[Data excerpts]
((

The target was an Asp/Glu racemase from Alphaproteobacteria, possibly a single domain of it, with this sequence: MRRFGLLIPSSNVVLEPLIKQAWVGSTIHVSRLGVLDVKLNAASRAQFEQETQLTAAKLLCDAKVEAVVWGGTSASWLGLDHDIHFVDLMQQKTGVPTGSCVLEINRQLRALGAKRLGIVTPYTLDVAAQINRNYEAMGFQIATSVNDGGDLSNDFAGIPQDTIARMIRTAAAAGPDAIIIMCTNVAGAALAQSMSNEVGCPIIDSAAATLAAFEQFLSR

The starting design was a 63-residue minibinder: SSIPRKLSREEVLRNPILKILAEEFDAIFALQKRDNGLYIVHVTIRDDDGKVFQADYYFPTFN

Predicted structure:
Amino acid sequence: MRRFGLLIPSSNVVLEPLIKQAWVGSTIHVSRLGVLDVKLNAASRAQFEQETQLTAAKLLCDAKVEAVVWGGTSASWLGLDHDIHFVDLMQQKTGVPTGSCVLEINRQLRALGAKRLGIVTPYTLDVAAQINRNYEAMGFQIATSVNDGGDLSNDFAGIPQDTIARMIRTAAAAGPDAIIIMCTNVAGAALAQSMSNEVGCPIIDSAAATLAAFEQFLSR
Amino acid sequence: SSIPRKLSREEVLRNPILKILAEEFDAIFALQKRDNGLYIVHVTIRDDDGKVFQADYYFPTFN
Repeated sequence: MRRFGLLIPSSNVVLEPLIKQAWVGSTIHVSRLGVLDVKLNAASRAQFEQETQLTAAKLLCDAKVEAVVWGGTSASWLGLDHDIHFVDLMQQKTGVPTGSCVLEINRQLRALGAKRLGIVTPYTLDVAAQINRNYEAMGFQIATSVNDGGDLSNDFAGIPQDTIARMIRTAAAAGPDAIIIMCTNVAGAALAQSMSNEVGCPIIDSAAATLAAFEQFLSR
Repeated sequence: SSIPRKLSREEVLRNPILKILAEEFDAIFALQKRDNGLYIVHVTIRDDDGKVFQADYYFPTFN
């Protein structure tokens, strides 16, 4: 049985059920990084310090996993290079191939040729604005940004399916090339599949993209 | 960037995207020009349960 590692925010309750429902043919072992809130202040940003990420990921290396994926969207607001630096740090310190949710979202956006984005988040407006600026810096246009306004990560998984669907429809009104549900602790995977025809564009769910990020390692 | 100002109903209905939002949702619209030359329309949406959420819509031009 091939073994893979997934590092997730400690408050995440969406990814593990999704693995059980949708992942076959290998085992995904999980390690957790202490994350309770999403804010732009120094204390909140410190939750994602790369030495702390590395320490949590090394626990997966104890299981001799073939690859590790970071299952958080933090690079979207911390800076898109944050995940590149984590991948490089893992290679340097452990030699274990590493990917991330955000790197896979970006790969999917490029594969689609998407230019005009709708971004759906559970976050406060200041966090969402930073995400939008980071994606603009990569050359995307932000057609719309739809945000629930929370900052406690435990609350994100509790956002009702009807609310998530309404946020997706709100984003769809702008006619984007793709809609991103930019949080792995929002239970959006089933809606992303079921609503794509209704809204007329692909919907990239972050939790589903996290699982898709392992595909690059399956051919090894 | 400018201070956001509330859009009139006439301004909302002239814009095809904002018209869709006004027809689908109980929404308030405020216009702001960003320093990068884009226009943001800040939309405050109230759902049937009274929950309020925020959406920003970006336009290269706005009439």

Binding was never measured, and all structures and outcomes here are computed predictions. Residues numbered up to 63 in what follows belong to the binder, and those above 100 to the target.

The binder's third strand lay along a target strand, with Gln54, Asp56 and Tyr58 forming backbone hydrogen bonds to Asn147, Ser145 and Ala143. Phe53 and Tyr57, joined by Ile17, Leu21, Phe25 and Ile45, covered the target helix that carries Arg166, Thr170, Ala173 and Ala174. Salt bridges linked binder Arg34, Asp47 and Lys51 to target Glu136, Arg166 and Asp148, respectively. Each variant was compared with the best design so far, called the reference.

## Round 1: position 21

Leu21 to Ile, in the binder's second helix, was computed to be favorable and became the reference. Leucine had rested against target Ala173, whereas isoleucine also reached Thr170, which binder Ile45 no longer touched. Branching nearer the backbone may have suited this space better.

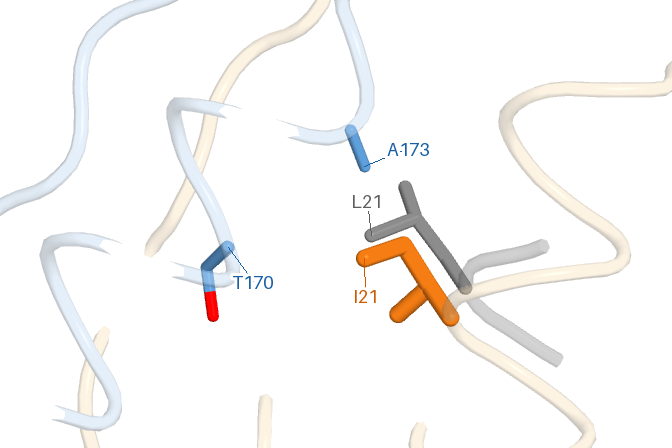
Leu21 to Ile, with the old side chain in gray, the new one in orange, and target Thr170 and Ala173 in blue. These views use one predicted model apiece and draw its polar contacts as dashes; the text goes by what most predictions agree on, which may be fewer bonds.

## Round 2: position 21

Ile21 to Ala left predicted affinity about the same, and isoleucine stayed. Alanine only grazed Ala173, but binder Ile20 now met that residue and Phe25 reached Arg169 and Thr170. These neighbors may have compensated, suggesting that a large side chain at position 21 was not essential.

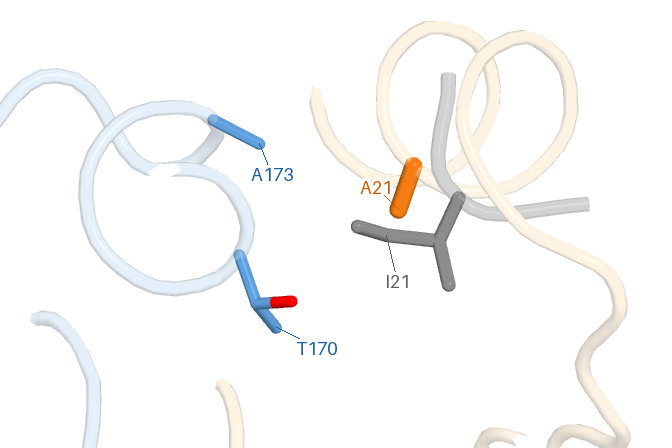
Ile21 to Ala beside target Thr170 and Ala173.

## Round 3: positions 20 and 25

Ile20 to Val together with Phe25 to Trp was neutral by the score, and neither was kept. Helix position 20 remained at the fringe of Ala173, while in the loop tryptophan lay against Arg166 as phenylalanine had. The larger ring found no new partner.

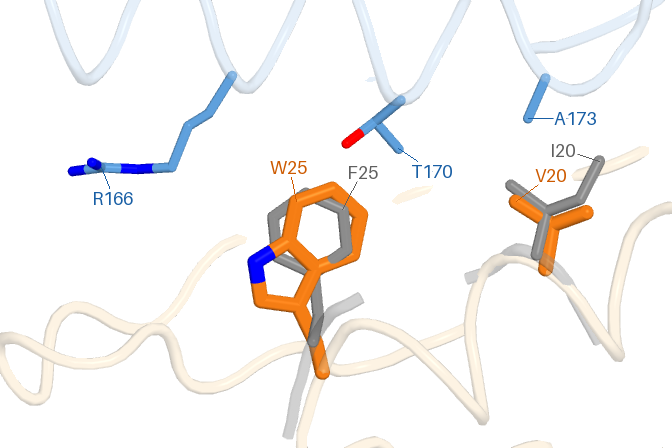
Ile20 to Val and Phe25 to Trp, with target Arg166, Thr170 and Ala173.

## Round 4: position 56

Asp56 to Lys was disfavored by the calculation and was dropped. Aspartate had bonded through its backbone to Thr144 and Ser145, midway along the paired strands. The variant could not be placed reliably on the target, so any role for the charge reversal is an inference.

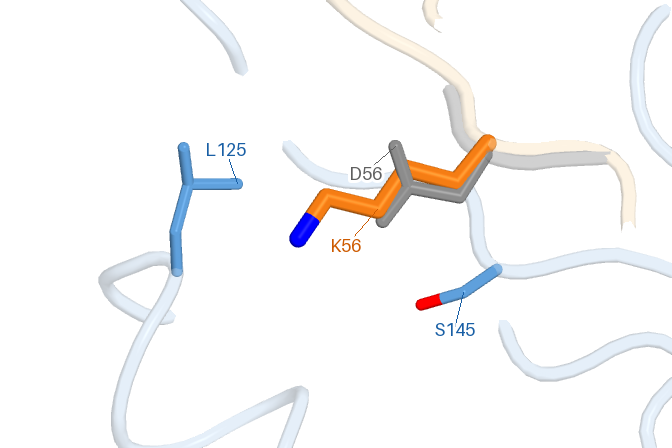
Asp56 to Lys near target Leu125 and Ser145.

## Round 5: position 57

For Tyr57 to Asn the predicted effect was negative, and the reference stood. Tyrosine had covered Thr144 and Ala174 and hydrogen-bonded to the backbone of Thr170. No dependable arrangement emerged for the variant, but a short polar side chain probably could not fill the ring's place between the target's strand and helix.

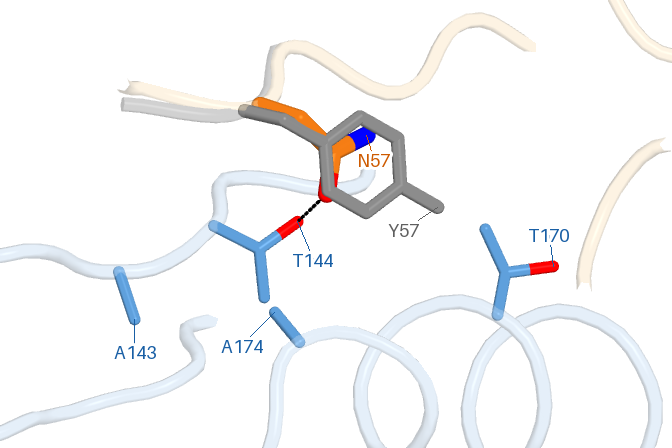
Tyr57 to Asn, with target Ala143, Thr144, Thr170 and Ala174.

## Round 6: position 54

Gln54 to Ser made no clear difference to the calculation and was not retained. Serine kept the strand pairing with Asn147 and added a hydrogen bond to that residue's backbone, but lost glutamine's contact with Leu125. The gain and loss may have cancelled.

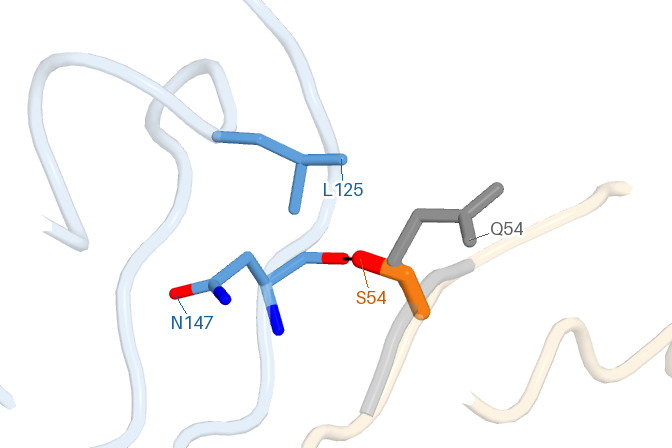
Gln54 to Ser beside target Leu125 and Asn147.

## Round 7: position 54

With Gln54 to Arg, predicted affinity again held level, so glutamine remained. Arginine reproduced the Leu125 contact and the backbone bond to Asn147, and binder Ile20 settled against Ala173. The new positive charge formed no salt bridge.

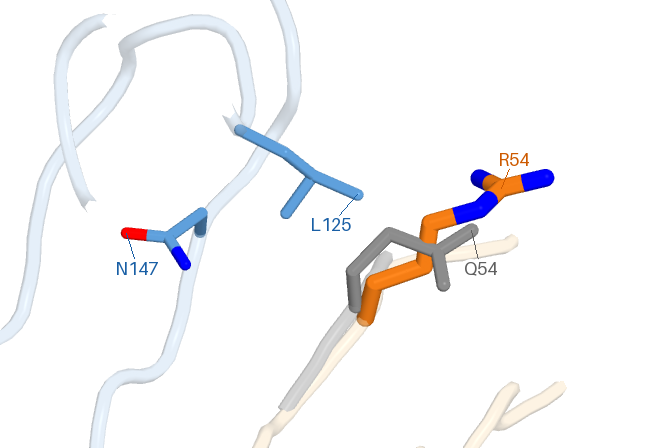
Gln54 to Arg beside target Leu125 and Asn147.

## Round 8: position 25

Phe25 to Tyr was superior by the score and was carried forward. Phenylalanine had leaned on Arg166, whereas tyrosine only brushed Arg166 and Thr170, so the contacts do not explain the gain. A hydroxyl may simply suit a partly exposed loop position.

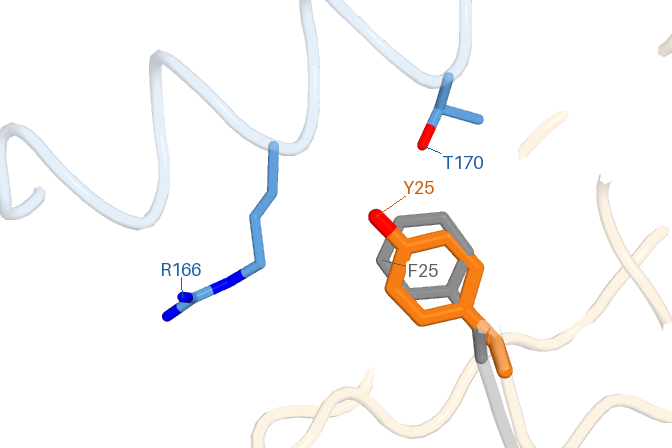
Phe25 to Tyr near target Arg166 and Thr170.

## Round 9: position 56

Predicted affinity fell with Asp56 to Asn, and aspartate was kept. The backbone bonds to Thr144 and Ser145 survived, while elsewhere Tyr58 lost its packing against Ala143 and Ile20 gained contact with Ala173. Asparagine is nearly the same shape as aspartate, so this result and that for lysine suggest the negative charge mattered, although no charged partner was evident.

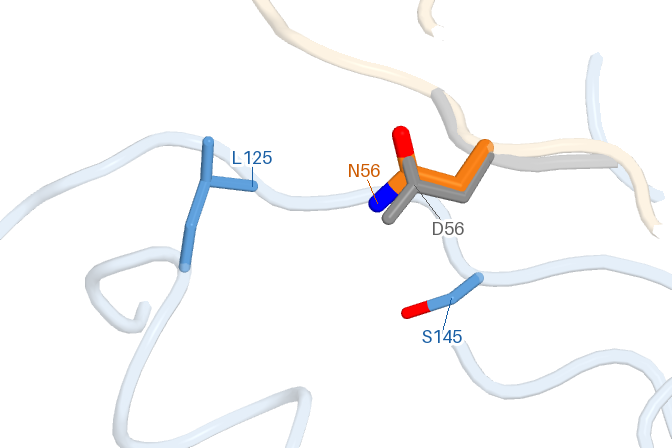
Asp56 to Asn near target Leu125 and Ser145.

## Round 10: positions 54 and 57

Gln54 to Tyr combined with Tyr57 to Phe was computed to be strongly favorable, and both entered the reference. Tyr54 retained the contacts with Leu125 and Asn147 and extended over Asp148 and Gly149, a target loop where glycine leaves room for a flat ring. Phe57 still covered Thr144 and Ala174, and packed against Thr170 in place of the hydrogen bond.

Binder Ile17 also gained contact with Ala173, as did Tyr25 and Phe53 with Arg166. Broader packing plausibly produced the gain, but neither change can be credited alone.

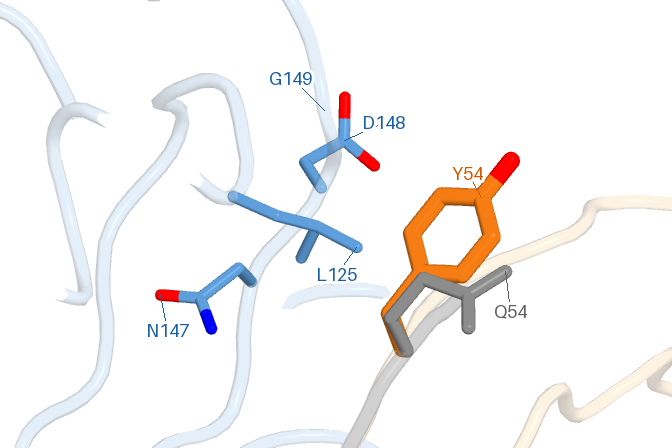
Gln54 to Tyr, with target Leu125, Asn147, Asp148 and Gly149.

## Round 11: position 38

))

* _Task to complete_
Give again, exactly as written above, each line from the one that has "## Round 5: position 57" to the one that has "## Round 6: position 54", both included; omit the pictures.

* _Response to the task_
## Round 5: position 57

For Tyr57 to Asn the predicted effect was negative, and the reference stood. Tyrosine had covered Thr144 and Ala174 and hydrogen-bonded to the backbone of Thr170. No dependable arrangement emerged for the variant, but a short polar side chain probably could not fill the ring's place between the target's strand and helix.

Tyr57 to Asn, with target Ala143, Thr144, Thr170 and Ala174.

## Round 6: position 54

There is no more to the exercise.